Below are entries. Give back exactly the lines from the one containing "Consultant: Y32 touches" through the one containing "Client: What happens with just S33→N?", inclusive, without the pictures.

______________________________

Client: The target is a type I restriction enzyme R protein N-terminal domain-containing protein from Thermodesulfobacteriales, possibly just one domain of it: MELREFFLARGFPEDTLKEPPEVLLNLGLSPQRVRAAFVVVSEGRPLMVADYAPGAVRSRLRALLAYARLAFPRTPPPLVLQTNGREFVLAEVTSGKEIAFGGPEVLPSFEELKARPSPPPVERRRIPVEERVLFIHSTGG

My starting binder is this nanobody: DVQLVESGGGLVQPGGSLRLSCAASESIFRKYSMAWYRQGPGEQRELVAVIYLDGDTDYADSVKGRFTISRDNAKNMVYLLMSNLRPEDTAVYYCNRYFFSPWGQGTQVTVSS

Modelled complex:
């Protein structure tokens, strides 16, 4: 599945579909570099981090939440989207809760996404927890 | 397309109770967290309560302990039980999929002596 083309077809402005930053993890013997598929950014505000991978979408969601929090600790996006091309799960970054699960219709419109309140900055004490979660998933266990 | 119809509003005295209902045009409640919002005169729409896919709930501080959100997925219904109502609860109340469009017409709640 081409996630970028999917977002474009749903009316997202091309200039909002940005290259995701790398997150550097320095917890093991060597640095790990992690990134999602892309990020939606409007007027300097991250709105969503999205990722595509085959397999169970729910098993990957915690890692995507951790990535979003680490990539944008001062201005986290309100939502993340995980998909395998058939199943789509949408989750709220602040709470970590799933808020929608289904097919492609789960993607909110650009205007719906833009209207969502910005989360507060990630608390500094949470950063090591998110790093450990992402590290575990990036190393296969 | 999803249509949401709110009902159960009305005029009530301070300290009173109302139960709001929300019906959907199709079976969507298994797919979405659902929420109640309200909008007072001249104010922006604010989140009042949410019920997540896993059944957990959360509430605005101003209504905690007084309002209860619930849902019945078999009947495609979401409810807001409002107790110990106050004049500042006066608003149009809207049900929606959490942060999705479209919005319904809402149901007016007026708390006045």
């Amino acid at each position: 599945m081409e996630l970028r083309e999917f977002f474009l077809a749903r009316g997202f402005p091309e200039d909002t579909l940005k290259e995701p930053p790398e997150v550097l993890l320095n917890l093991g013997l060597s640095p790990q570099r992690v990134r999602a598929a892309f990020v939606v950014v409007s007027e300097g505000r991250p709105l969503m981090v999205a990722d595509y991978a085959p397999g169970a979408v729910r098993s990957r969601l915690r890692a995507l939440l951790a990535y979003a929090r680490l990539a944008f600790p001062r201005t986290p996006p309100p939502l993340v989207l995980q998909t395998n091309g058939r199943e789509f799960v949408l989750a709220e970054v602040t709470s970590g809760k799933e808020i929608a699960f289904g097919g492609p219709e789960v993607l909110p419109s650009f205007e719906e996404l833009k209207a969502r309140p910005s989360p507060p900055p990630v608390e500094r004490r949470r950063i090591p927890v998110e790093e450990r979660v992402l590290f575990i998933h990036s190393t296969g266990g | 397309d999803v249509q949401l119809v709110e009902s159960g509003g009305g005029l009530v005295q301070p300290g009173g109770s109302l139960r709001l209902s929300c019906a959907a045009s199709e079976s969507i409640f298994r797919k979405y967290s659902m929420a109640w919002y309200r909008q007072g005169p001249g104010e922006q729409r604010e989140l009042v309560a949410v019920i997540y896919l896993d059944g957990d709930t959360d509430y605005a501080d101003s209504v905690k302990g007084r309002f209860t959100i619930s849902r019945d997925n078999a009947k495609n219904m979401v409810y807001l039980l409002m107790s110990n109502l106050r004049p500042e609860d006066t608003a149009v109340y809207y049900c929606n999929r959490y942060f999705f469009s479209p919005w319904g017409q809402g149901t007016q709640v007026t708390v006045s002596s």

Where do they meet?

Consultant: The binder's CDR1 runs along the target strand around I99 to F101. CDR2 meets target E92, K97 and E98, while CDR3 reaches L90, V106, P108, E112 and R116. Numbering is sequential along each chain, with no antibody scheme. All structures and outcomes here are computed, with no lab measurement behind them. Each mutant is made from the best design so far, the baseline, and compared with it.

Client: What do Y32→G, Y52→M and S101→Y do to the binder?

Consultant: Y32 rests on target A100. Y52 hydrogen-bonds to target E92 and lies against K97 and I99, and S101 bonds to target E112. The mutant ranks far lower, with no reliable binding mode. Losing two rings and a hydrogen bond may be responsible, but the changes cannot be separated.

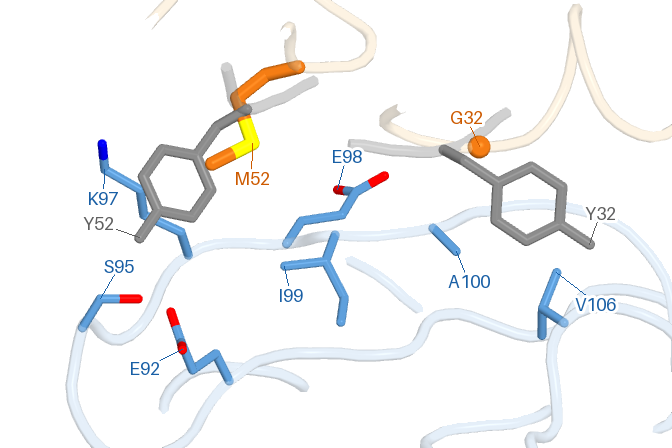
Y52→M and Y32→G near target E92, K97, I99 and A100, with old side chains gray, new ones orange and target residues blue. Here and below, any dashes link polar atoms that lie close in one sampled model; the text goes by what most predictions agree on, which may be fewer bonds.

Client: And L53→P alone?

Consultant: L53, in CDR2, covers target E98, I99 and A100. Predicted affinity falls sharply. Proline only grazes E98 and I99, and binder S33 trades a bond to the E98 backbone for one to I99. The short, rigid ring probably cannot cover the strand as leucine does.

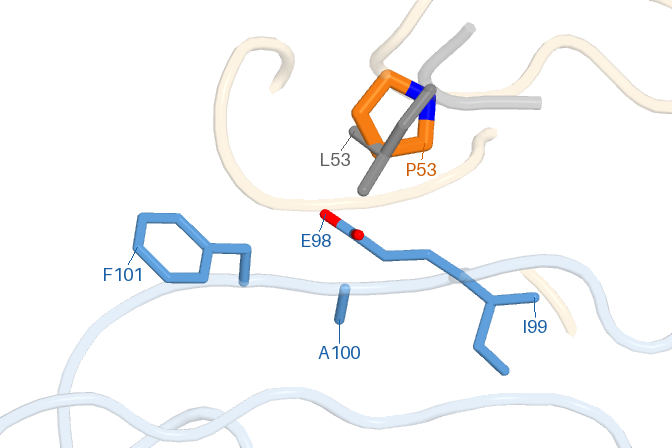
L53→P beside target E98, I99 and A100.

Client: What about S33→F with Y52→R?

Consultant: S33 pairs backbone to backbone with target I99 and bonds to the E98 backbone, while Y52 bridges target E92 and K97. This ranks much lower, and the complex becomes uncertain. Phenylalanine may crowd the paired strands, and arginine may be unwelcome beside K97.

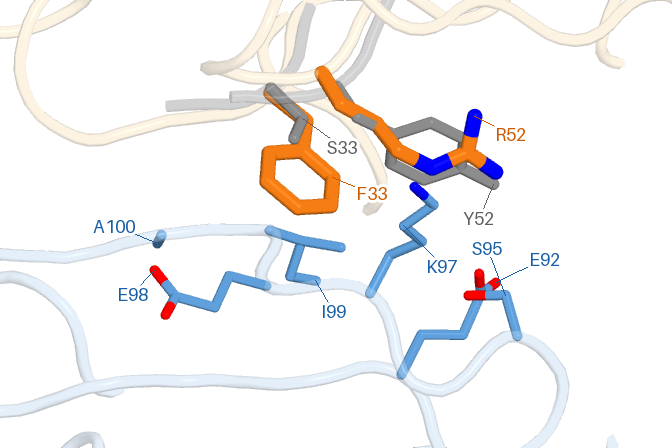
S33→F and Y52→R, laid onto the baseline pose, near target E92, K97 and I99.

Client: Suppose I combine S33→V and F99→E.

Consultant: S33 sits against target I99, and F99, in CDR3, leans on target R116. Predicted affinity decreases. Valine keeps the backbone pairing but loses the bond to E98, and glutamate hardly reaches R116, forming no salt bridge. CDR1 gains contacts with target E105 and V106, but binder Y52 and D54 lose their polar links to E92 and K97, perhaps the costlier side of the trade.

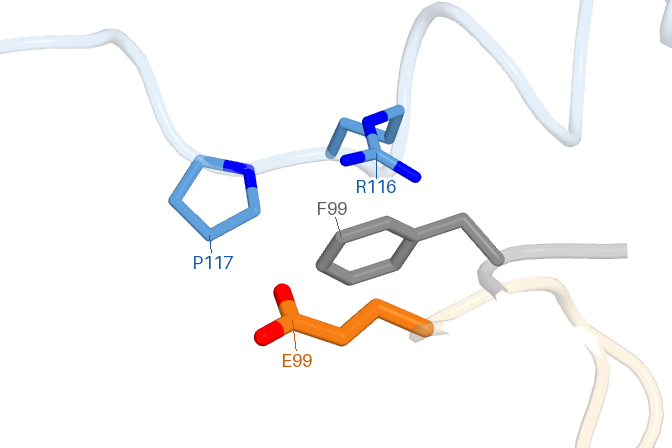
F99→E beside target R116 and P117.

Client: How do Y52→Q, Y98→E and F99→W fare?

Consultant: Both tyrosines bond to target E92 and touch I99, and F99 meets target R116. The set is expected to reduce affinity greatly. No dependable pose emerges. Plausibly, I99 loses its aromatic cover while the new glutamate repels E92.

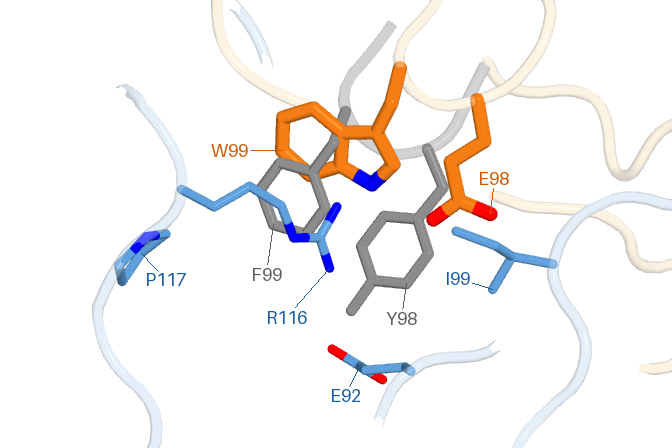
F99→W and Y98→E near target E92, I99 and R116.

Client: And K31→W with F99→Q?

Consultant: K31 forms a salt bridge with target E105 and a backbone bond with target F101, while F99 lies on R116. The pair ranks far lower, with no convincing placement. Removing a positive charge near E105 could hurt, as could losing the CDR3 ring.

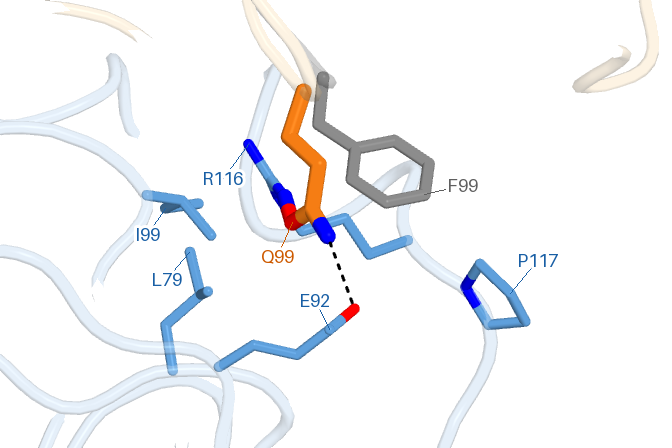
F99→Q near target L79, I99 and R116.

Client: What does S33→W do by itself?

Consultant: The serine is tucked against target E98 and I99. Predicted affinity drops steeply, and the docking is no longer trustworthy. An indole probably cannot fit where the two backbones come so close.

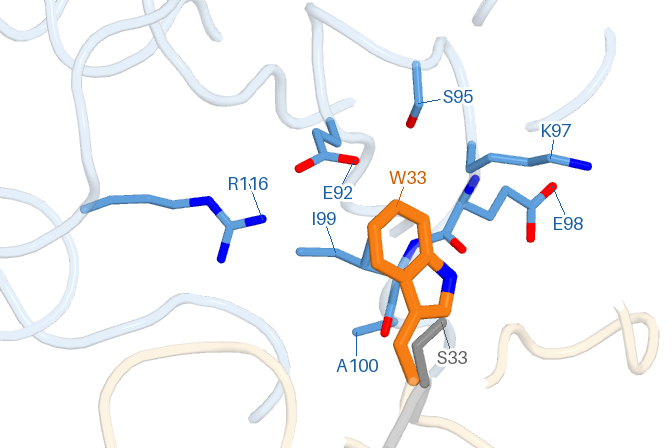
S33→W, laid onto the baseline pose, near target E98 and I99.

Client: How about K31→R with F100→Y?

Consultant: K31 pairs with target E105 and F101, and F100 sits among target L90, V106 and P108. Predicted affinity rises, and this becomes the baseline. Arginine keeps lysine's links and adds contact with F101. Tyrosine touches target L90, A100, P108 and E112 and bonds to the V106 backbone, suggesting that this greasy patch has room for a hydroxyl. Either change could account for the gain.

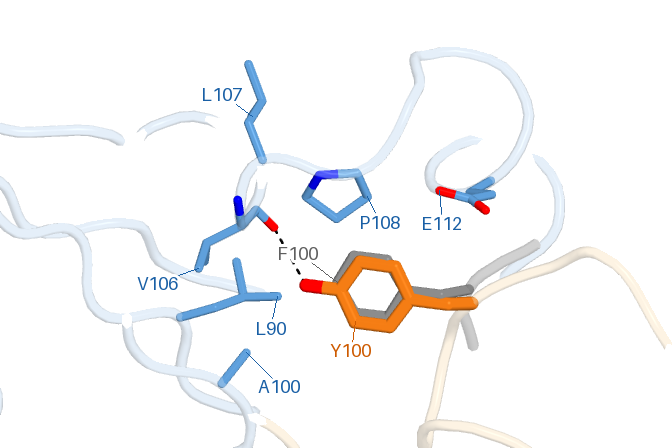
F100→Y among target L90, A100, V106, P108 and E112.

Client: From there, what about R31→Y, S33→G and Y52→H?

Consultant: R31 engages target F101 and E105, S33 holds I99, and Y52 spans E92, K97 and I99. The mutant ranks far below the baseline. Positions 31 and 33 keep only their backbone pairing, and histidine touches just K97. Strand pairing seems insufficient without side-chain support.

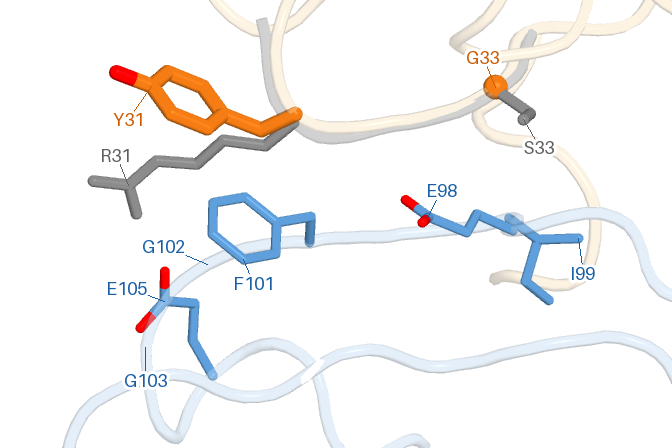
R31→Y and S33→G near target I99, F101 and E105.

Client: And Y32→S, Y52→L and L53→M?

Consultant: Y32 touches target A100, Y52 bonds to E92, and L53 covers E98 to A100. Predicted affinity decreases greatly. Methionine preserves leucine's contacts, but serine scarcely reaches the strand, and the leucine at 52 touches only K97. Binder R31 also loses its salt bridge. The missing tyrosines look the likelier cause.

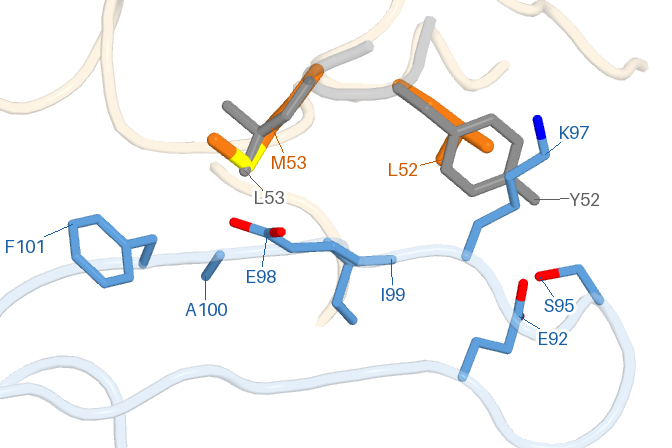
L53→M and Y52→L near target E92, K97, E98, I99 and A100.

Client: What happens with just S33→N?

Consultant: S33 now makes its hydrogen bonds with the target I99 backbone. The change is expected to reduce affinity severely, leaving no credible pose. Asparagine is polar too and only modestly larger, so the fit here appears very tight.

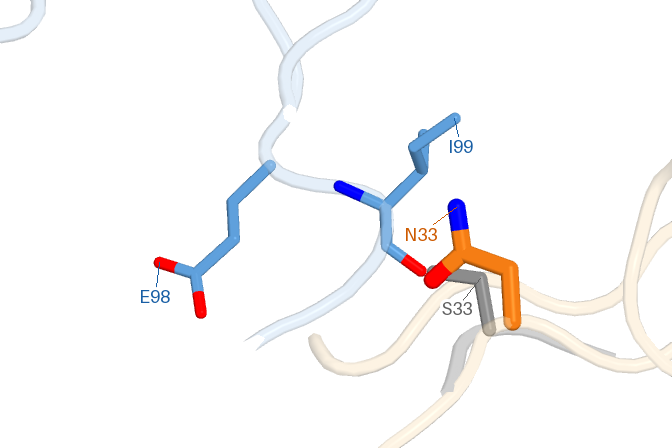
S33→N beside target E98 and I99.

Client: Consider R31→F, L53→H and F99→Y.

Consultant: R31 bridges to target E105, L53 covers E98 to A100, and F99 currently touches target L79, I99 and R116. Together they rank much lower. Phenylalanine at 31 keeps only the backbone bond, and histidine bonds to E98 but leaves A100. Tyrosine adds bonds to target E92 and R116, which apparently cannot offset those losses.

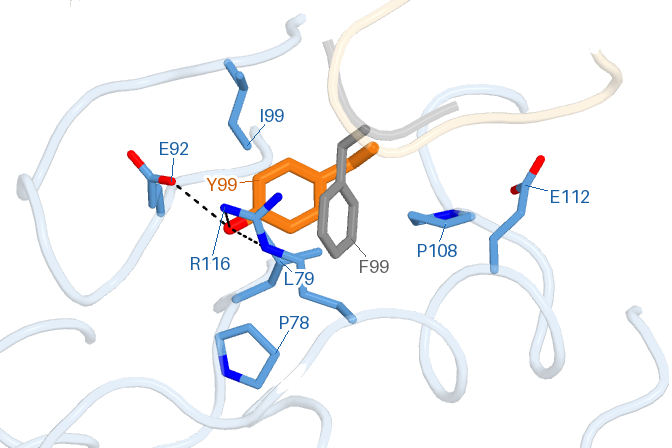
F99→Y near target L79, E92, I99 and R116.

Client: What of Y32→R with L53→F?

______________________________

Answer section —
Consultant: Y32 touches target A100, Y52 bonds to E92, and L53 covers E98 to A100. Predicted affinity decreases greatly. Methionine preserves leucine's contacts, but serine scarcely reaches the strand, and the leucine at 52 touches only K97. Binder R31 also loses its salt bridge. The missing tyrosines look the likelier cause.

L53→M and Y52→L near target E92, K97, E98, I99 and A100.

Client: What happens with just S33→N?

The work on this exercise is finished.